Filter these entries down to lines holding "ranked".

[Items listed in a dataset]
*** Block opens ***

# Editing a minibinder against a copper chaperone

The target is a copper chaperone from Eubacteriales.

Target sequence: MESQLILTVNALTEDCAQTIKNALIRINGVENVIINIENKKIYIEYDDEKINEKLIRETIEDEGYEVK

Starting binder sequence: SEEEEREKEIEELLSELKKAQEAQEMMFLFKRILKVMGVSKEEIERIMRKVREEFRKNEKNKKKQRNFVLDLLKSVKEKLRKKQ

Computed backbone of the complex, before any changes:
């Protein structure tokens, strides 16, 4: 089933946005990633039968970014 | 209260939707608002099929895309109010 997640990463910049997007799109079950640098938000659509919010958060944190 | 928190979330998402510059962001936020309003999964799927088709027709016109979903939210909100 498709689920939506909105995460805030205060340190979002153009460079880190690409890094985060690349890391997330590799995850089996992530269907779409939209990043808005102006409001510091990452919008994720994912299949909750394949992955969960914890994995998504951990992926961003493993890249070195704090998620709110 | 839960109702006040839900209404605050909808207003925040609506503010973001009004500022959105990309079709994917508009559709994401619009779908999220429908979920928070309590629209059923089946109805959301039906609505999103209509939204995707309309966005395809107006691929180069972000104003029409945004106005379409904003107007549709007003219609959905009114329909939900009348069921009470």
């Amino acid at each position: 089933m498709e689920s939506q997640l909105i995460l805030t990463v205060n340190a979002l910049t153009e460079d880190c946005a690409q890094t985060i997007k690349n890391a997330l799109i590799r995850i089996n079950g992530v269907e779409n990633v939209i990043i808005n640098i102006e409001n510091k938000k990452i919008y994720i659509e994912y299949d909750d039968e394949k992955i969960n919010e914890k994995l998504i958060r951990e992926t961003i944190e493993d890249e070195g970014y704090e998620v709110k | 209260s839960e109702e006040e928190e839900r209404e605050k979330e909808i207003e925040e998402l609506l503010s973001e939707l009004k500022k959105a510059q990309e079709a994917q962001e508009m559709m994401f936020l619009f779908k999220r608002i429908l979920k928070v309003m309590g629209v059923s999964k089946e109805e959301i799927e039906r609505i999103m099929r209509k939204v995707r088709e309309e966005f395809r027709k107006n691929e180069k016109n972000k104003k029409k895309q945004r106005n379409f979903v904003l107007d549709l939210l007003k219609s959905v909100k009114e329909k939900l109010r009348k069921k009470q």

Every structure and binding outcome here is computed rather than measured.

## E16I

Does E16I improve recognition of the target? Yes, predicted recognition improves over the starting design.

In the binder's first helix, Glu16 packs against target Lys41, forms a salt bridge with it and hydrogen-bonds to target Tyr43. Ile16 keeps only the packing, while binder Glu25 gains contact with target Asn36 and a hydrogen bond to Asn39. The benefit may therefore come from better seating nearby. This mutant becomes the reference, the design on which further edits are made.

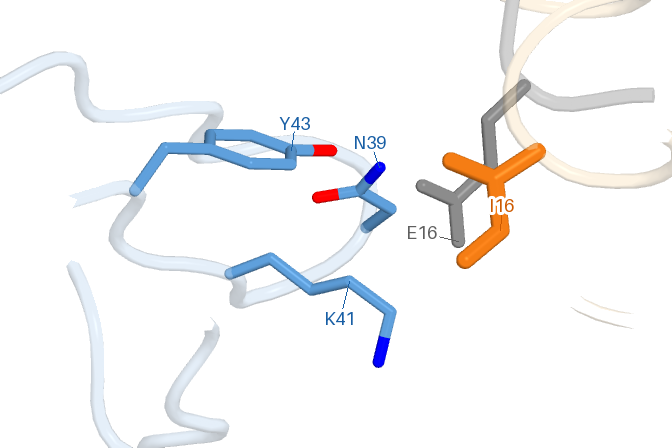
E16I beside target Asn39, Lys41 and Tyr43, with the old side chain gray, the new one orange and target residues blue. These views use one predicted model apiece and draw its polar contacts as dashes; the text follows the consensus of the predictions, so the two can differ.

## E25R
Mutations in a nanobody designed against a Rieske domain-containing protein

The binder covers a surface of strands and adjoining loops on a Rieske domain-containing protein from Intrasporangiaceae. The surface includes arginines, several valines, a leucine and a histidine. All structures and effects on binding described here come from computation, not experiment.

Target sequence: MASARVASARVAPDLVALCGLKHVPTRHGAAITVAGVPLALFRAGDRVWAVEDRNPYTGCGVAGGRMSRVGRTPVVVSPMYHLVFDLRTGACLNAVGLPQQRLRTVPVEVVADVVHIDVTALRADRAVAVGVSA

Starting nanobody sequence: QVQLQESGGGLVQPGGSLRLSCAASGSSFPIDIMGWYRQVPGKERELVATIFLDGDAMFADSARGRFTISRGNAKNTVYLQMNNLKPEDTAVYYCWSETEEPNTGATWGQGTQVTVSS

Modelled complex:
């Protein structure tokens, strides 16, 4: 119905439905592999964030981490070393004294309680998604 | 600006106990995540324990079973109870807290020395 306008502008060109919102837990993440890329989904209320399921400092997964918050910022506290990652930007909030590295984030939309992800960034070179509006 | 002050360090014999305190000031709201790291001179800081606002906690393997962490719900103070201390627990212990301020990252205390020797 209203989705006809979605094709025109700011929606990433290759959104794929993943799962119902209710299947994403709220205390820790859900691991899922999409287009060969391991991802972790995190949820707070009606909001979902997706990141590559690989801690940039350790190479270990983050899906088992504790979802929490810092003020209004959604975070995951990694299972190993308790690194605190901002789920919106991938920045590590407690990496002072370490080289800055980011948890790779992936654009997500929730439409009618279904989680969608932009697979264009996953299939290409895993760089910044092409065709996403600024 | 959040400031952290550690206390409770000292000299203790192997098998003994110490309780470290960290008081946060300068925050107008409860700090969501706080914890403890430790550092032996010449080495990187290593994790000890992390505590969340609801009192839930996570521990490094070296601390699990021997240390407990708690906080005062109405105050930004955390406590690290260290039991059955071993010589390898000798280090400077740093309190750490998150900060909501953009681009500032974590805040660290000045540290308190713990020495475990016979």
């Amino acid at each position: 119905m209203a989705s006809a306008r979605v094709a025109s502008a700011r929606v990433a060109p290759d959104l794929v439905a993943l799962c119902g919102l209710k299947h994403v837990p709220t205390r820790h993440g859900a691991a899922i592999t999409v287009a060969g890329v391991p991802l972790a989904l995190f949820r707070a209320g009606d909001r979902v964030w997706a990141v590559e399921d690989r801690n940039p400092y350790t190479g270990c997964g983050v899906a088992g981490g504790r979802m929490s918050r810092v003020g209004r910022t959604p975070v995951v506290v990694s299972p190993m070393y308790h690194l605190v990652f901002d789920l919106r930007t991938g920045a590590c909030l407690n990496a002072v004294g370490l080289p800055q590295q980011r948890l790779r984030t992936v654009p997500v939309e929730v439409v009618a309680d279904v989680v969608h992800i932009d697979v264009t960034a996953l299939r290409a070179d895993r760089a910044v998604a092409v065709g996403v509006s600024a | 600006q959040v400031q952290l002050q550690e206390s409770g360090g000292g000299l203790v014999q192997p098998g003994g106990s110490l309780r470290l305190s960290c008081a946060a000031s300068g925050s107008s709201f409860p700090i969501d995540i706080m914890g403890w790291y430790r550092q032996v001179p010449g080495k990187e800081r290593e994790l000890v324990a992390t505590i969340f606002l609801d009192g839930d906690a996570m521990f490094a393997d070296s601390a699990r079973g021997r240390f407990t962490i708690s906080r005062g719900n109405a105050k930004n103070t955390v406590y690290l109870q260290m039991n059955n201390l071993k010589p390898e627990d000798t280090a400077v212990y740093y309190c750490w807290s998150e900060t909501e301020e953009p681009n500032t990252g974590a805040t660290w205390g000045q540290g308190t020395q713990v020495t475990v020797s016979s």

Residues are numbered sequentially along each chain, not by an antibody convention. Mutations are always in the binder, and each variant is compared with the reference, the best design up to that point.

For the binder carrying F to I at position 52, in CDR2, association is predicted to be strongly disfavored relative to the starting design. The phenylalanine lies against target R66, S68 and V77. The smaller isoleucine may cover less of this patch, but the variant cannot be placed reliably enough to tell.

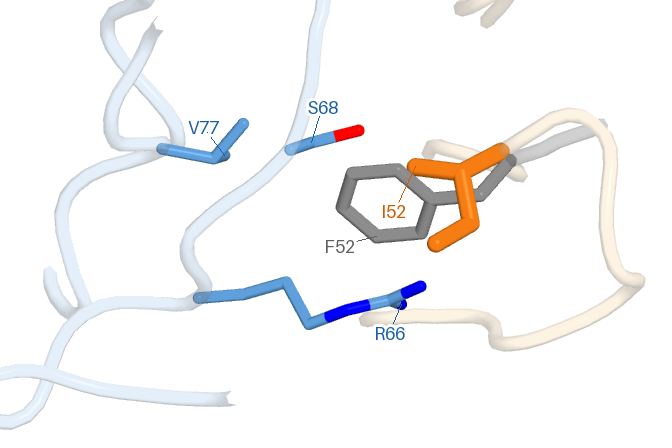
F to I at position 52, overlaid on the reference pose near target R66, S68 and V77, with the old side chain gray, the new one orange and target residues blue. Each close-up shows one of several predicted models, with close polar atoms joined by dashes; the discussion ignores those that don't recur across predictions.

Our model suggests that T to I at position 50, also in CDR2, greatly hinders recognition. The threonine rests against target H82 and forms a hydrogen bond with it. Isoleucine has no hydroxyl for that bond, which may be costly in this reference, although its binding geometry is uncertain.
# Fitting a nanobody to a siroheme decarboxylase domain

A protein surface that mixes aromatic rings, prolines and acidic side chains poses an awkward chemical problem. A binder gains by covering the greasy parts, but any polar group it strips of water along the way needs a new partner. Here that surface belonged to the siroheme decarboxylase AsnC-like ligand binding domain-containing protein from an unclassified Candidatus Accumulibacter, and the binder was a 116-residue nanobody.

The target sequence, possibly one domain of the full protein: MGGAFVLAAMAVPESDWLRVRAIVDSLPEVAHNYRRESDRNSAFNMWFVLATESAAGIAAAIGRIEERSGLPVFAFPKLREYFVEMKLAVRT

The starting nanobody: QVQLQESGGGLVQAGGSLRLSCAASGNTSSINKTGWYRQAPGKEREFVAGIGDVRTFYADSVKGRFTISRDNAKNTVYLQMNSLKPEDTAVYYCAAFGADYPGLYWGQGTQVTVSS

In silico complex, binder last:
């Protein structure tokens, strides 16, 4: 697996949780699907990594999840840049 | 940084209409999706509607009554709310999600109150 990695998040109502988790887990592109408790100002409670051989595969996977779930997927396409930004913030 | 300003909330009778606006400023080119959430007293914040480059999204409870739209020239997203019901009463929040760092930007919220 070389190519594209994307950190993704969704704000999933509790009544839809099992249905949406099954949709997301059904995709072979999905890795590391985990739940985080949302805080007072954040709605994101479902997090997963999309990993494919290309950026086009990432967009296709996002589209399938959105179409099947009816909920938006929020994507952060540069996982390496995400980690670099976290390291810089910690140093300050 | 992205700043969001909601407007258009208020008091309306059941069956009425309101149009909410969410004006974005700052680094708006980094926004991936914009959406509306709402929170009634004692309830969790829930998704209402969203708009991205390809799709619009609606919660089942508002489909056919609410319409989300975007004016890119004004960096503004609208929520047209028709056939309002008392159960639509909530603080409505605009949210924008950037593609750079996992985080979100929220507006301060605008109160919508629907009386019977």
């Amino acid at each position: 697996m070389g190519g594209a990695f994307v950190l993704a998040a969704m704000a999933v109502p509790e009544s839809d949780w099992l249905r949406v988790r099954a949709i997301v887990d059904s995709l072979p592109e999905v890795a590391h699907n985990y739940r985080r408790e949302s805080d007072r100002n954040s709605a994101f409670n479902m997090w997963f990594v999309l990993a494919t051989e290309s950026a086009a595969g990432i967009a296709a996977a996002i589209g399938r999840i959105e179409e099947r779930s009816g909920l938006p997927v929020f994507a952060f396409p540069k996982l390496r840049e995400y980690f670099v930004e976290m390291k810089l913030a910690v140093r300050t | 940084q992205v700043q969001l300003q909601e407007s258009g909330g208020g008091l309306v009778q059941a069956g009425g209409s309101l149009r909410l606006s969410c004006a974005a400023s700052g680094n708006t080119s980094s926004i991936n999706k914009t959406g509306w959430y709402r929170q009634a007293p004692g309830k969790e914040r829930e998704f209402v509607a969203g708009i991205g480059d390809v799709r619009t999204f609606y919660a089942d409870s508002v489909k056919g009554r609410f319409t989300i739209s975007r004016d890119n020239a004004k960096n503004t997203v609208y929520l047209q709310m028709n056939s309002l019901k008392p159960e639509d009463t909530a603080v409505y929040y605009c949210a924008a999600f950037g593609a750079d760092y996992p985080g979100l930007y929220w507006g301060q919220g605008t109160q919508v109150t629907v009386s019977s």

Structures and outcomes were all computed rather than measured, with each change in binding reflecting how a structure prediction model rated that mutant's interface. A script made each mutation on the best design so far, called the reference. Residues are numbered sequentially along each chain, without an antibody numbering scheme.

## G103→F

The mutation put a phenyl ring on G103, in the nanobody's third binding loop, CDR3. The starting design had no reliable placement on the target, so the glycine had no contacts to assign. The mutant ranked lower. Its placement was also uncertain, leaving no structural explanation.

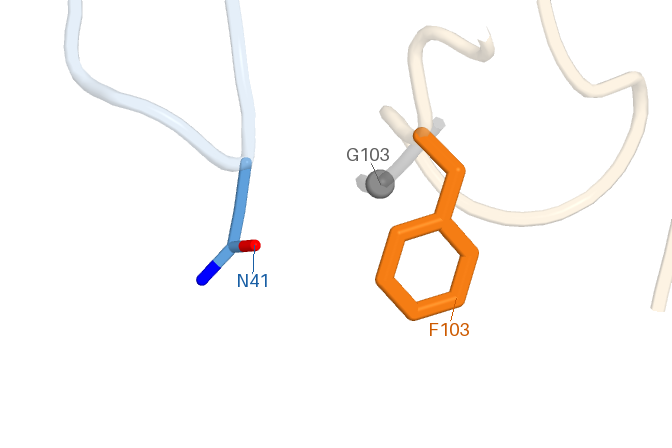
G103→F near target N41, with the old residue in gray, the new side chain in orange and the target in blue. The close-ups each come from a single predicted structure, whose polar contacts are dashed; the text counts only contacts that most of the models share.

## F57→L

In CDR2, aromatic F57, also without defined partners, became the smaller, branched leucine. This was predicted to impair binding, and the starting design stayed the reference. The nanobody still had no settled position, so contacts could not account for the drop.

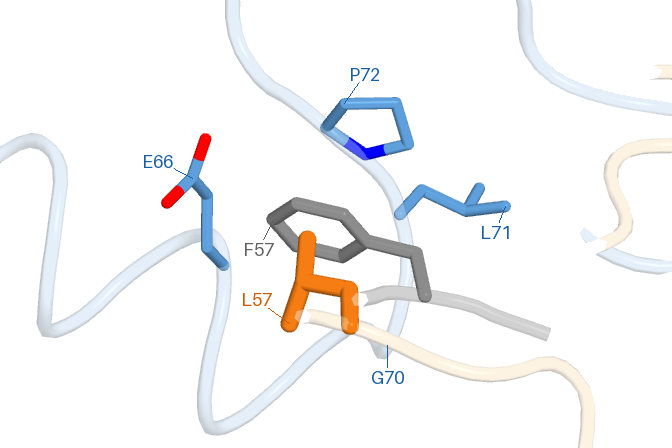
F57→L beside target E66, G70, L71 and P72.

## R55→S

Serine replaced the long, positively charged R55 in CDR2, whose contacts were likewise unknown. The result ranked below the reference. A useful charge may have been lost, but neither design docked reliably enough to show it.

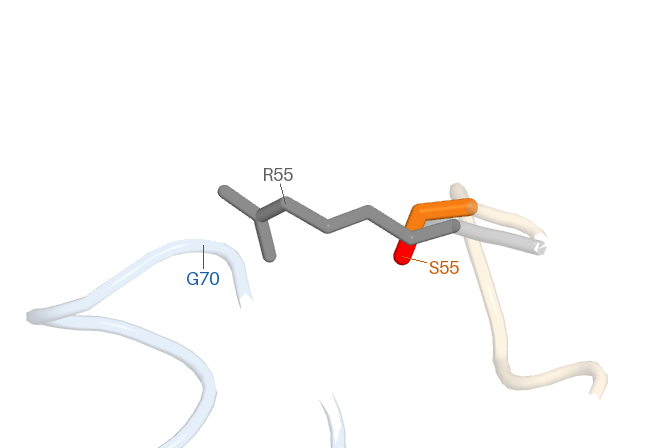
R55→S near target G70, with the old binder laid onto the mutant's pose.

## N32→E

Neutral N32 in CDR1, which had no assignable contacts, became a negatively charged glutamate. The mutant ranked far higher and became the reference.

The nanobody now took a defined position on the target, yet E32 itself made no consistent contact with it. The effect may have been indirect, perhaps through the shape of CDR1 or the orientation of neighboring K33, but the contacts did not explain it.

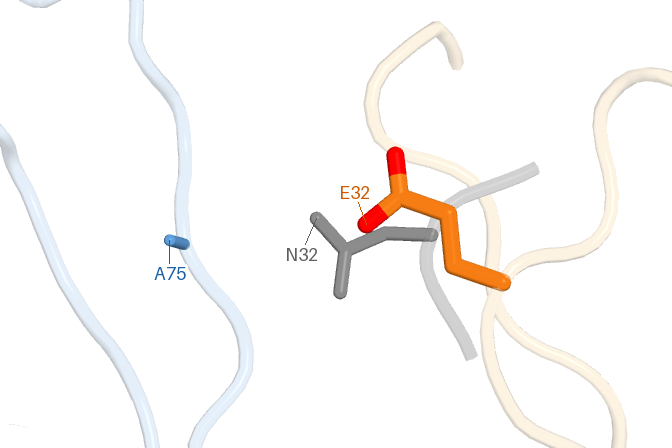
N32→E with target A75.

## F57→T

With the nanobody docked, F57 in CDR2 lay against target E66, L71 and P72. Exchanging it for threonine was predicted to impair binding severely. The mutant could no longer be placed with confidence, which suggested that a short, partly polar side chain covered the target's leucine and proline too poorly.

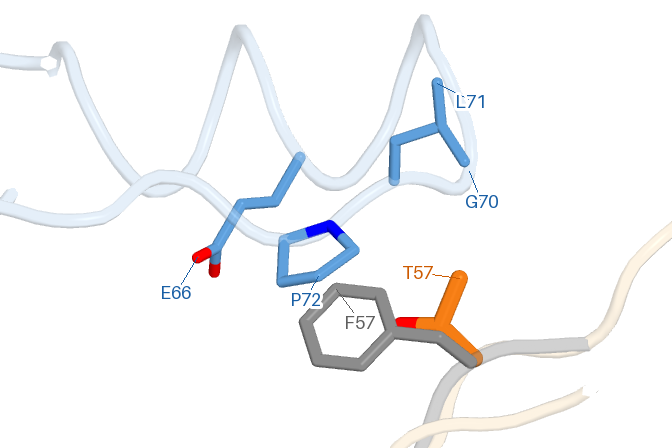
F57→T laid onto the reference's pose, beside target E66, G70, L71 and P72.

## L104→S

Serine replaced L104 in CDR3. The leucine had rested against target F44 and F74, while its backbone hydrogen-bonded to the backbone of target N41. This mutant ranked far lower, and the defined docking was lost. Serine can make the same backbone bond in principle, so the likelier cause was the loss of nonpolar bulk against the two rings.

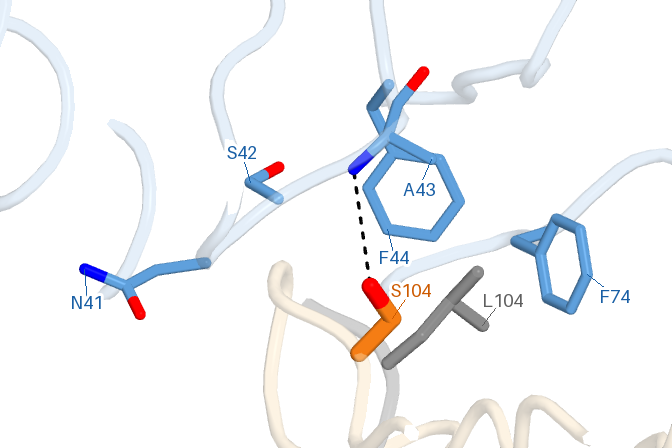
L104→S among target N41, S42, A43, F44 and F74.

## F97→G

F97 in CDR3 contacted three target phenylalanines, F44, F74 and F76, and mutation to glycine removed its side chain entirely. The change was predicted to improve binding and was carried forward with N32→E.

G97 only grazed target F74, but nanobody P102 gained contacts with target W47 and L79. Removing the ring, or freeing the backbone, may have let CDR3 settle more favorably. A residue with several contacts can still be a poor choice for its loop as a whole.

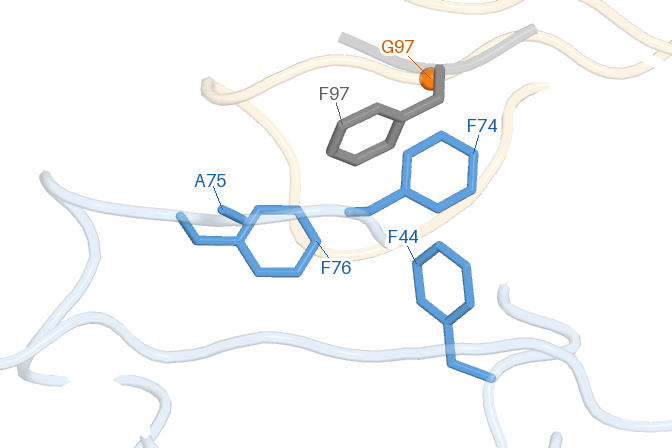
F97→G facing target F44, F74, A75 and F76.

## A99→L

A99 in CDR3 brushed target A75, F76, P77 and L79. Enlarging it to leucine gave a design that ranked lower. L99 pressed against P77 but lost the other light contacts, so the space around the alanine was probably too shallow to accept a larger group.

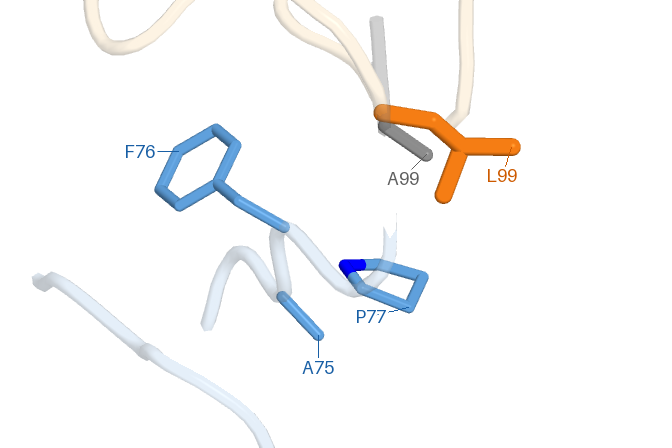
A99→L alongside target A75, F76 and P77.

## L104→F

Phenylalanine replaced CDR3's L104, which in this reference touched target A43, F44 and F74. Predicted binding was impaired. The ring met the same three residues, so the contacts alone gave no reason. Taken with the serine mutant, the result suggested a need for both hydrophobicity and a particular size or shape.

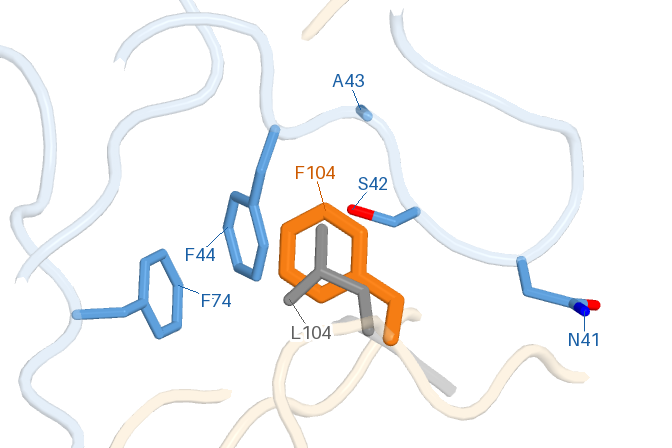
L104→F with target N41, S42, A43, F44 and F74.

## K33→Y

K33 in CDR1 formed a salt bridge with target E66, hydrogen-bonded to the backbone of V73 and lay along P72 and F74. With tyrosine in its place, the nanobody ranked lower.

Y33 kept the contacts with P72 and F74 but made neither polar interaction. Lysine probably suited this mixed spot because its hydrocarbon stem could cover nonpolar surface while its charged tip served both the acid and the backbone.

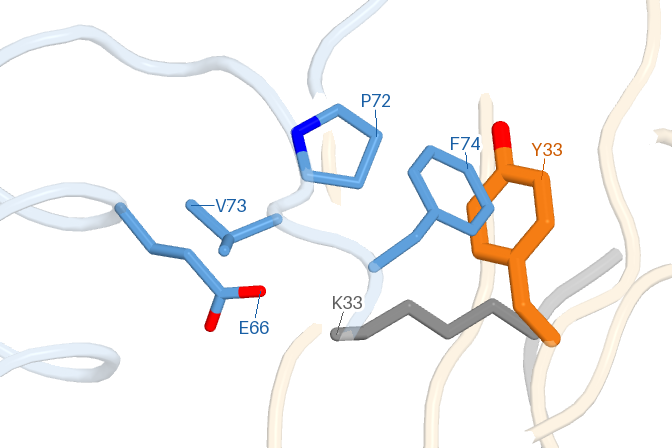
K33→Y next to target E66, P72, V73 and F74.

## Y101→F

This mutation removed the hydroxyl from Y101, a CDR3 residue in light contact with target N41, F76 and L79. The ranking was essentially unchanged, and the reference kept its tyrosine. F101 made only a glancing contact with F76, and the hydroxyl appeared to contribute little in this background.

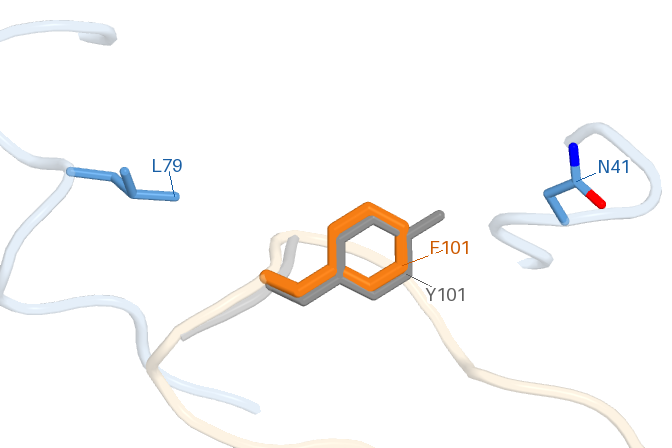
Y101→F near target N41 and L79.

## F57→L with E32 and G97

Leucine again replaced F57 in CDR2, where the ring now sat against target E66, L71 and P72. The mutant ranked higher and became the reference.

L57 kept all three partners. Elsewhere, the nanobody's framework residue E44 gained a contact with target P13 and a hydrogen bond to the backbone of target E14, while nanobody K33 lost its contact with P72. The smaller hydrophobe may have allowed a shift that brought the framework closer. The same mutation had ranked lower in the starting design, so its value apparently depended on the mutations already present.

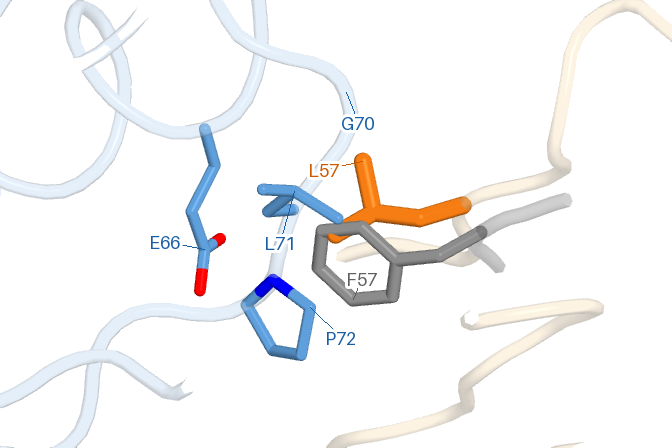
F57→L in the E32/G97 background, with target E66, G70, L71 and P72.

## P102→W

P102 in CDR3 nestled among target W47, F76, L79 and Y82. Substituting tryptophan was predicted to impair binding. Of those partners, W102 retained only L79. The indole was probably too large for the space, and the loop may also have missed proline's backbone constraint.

*** Block closes ***

## RESULT OF THE TASK
The mutation put a phenyl ring on G103, in the nanobody's third binding loop, CDR3. The starting design had no reliable placement on the target, so the glycine had no contacts to assign. The mutant ranked lower. Its placement was also uncertain, leaving no structural explanation.
Serine replaced the long, positively charged R55 in CDR2, whose contacts were likewise unknown. The result ranked below the reference. A useful charge may have been lost, but neither design docked reliably enough to show it.
Neutral N32 in CDR1, which had no assignable contacts, became a negatively charged glutamate. The mutant ranked far higher and became the reference.
Serine replaced L104 in CDR3. The leucine had rested against target F44 and F74, while its backbone hydrogen-bonded to the backbone of target N41. This mutant ranked far lower, and the defined docking was lost. Serine can make the same backbone bond in principle, so the likelier cause was the loss of nonpolar bulk against the two rings.
A99 in CDR3 brushed target A75, F76, P77 and L79. Enlarging it to leucine gave a design that ranked lower. L99 pressed against P77 but lost the other light contacts, so the space around the alanine was probably too shallow to accept a larger group.
K33 in CDR1 formed a salt bridge with target E66, hydrogen-bonded to the backbone of V73 and lay along P72 and F74. With tyrosine in its place, the nanobody ranked lower.
Leucine again replaced F57 in CDR2, where the ring now sat against target E66, L71 and P72. The mutant ranked higher and became the reference.
L57 kept all three partners. Elsewhere, the nanobody's framework residue E44 gained a contact with target P13 and a hydrogen bond to the backbone of target E14, while nanobody K33 lost its contact with P72. The smaller hydrophobe may have allowed a shift that brought the framework closer. The same mutation had ranked lower in the starting design, so its value apparently depended on the mutations already present.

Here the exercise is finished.